Below are records; work out how many of their lines contain the word "charges" and reply with the number only.

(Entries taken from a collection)
Start of Block
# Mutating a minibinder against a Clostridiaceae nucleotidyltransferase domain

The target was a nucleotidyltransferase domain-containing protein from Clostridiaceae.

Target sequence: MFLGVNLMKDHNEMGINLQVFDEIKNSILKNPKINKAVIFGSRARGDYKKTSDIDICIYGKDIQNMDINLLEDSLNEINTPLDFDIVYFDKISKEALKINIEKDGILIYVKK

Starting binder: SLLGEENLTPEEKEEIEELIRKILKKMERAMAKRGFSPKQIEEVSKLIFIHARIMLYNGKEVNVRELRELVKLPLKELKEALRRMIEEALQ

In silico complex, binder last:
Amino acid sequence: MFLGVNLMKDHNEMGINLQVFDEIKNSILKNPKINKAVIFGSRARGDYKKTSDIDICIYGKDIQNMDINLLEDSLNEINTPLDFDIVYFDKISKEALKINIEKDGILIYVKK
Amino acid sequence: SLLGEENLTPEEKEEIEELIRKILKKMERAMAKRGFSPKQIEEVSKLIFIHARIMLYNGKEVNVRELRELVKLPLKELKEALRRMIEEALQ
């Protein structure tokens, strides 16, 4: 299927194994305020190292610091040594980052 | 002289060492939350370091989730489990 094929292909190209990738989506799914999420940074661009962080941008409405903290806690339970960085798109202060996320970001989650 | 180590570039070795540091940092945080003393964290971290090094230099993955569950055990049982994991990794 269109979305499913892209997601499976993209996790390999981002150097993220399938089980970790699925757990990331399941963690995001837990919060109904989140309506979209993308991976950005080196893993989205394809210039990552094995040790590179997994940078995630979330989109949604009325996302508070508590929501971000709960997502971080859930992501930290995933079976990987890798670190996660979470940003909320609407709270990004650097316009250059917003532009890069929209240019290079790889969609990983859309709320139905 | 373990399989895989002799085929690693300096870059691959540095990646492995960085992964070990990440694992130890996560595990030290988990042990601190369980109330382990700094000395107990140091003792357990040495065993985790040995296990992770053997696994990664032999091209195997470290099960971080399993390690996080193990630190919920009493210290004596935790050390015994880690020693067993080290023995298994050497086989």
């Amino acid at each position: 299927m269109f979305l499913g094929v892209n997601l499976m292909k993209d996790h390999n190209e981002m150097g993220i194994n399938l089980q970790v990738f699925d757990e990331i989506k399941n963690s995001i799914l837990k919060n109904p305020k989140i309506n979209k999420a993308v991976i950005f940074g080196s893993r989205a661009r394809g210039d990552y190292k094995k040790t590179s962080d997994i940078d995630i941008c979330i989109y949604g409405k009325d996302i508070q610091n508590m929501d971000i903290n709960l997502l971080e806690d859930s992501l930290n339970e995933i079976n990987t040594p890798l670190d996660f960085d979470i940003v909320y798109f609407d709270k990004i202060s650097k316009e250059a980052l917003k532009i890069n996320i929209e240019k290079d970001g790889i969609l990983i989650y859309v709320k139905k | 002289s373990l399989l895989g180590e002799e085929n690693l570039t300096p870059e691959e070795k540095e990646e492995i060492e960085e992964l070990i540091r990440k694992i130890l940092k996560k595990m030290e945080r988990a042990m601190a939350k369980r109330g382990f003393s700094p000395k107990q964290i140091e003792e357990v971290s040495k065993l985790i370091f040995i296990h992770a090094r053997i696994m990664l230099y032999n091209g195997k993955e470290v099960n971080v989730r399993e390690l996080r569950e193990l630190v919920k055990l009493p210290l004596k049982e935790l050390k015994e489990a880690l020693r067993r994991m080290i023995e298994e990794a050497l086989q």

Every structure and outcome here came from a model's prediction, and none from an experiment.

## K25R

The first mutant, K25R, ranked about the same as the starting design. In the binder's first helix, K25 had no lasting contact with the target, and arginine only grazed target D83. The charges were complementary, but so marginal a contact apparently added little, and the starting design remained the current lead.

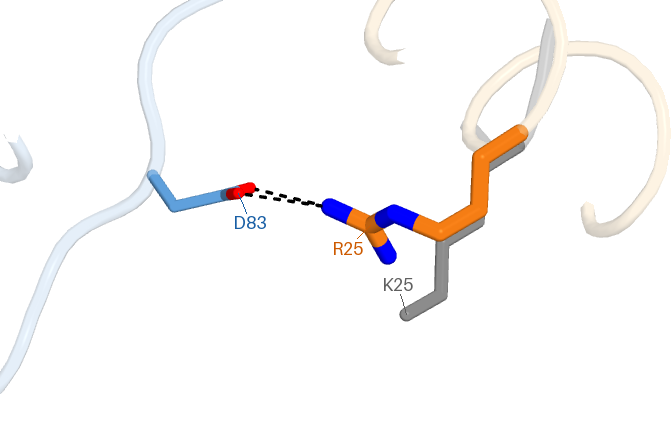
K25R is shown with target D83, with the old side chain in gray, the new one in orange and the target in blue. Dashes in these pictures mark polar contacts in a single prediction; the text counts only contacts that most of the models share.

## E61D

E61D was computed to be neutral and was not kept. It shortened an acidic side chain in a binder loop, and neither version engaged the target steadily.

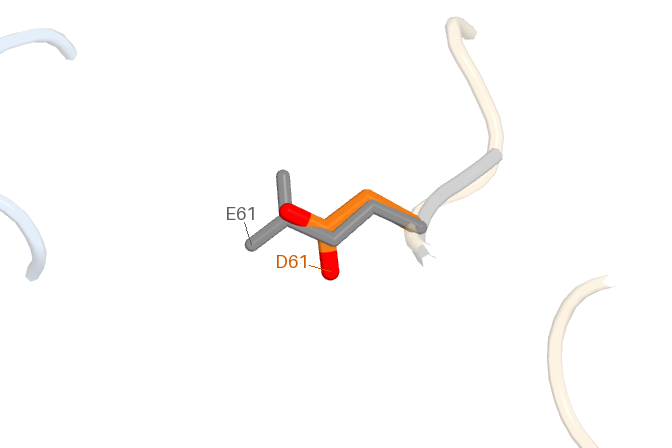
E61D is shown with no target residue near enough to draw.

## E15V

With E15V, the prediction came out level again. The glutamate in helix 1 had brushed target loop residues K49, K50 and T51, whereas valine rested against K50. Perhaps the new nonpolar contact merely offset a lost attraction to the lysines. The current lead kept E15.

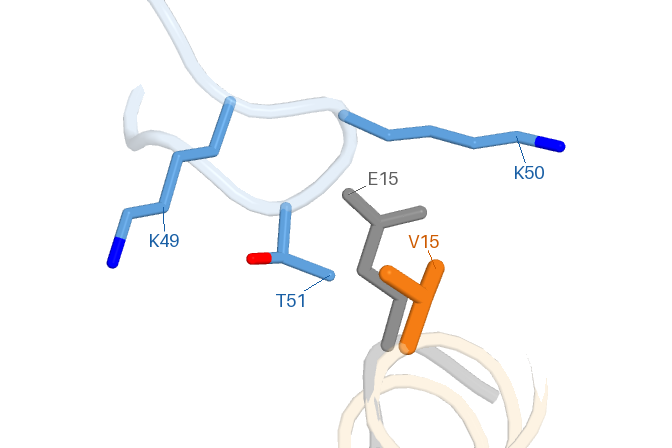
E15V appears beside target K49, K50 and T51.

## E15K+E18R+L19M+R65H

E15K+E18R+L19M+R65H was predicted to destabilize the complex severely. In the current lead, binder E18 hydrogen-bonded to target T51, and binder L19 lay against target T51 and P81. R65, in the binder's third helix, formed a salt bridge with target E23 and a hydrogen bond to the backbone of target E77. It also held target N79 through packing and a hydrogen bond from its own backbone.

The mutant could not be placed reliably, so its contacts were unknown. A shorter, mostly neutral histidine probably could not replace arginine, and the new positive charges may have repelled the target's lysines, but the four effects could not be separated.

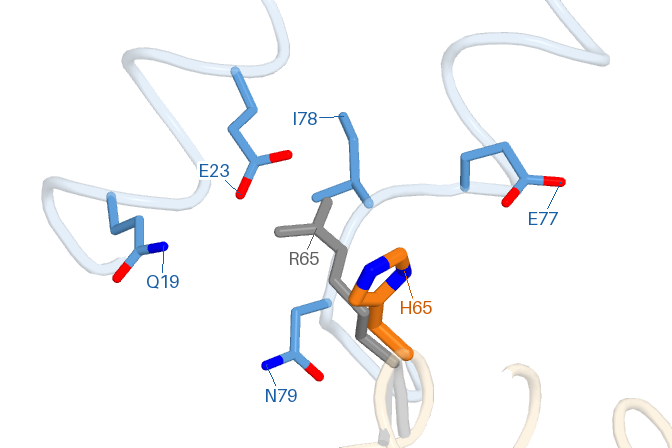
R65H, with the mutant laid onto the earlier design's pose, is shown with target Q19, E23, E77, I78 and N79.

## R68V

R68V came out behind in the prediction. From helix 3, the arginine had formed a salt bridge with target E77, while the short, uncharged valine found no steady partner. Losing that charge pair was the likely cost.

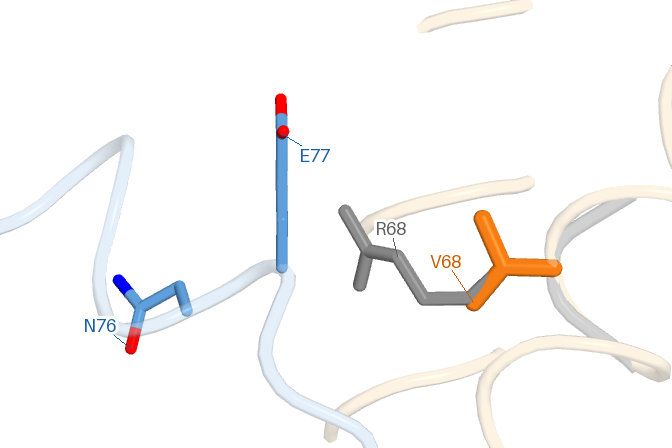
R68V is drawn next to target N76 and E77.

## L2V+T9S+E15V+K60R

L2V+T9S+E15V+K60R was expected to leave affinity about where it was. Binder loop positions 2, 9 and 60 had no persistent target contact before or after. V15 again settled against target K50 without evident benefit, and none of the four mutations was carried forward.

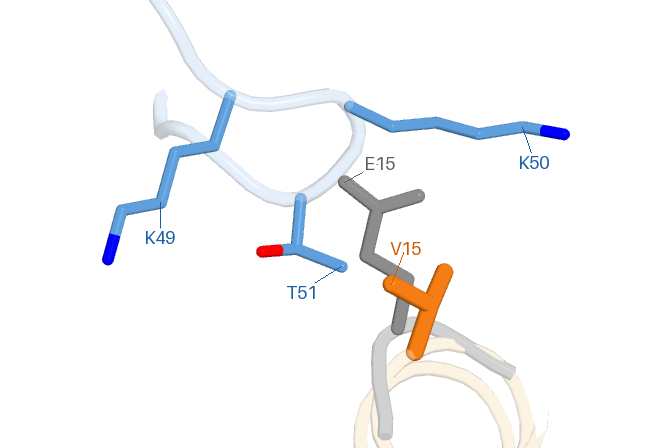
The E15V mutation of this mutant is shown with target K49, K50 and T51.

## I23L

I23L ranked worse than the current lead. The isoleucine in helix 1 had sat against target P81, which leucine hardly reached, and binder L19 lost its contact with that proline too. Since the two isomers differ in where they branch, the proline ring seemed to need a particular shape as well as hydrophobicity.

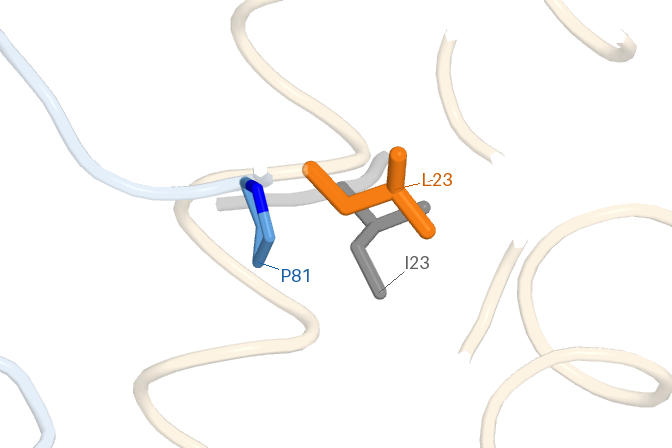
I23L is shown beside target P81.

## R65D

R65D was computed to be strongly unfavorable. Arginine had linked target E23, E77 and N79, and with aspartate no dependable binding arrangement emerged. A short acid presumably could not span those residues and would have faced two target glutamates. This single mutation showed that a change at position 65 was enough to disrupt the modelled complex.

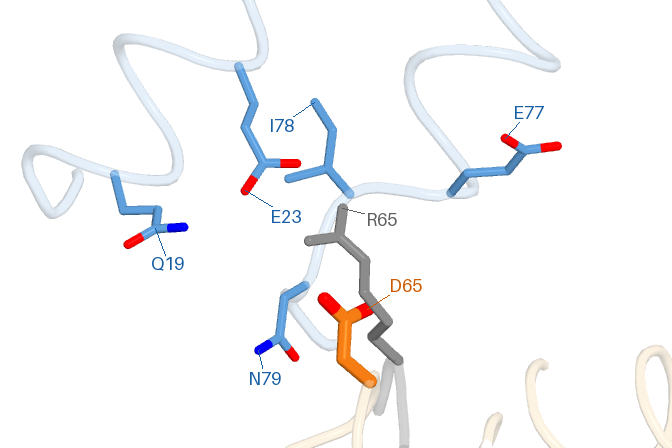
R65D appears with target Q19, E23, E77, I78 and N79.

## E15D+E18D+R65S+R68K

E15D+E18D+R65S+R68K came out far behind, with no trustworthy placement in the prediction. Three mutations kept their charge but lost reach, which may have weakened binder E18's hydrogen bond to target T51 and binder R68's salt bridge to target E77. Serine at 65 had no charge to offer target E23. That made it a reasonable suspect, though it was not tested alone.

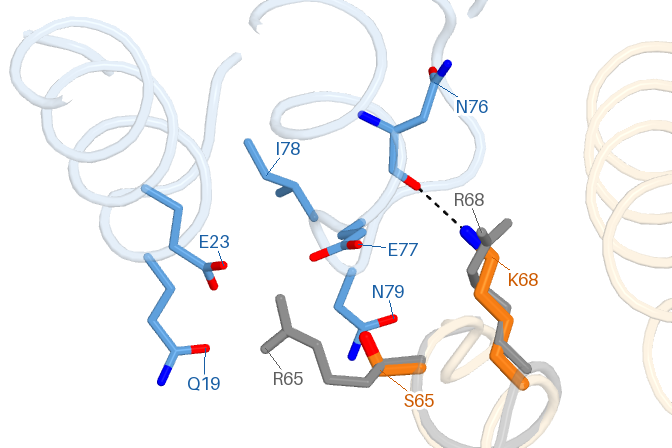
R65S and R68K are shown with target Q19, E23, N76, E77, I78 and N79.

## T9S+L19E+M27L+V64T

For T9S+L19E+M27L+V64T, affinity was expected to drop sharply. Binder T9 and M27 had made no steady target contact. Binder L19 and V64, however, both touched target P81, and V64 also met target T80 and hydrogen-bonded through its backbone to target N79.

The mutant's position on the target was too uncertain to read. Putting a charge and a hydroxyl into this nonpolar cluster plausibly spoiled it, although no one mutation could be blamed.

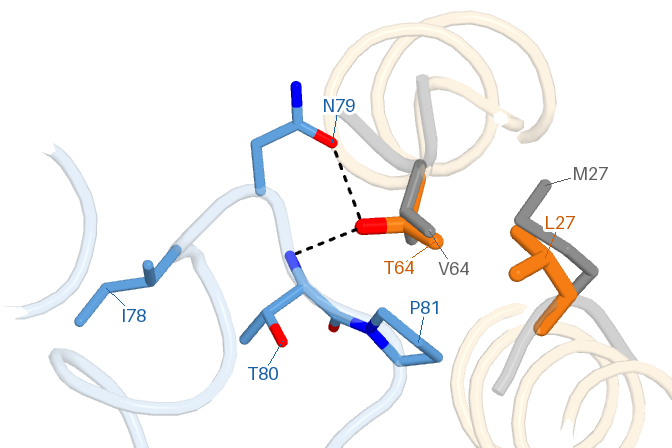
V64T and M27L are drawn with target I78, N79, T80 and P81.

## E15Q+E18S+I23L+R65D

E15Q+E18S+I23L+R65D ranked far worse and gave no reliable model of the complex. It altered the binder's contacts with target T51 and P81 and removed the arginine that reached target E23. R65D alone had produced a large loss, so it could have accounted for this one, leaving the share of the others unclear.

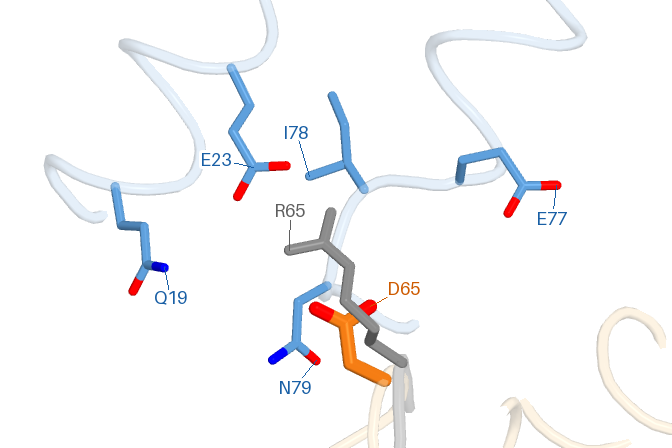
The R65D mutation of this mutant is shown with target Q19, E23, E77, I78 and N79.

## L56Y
End of Block
--- Answer for this exercise ---
2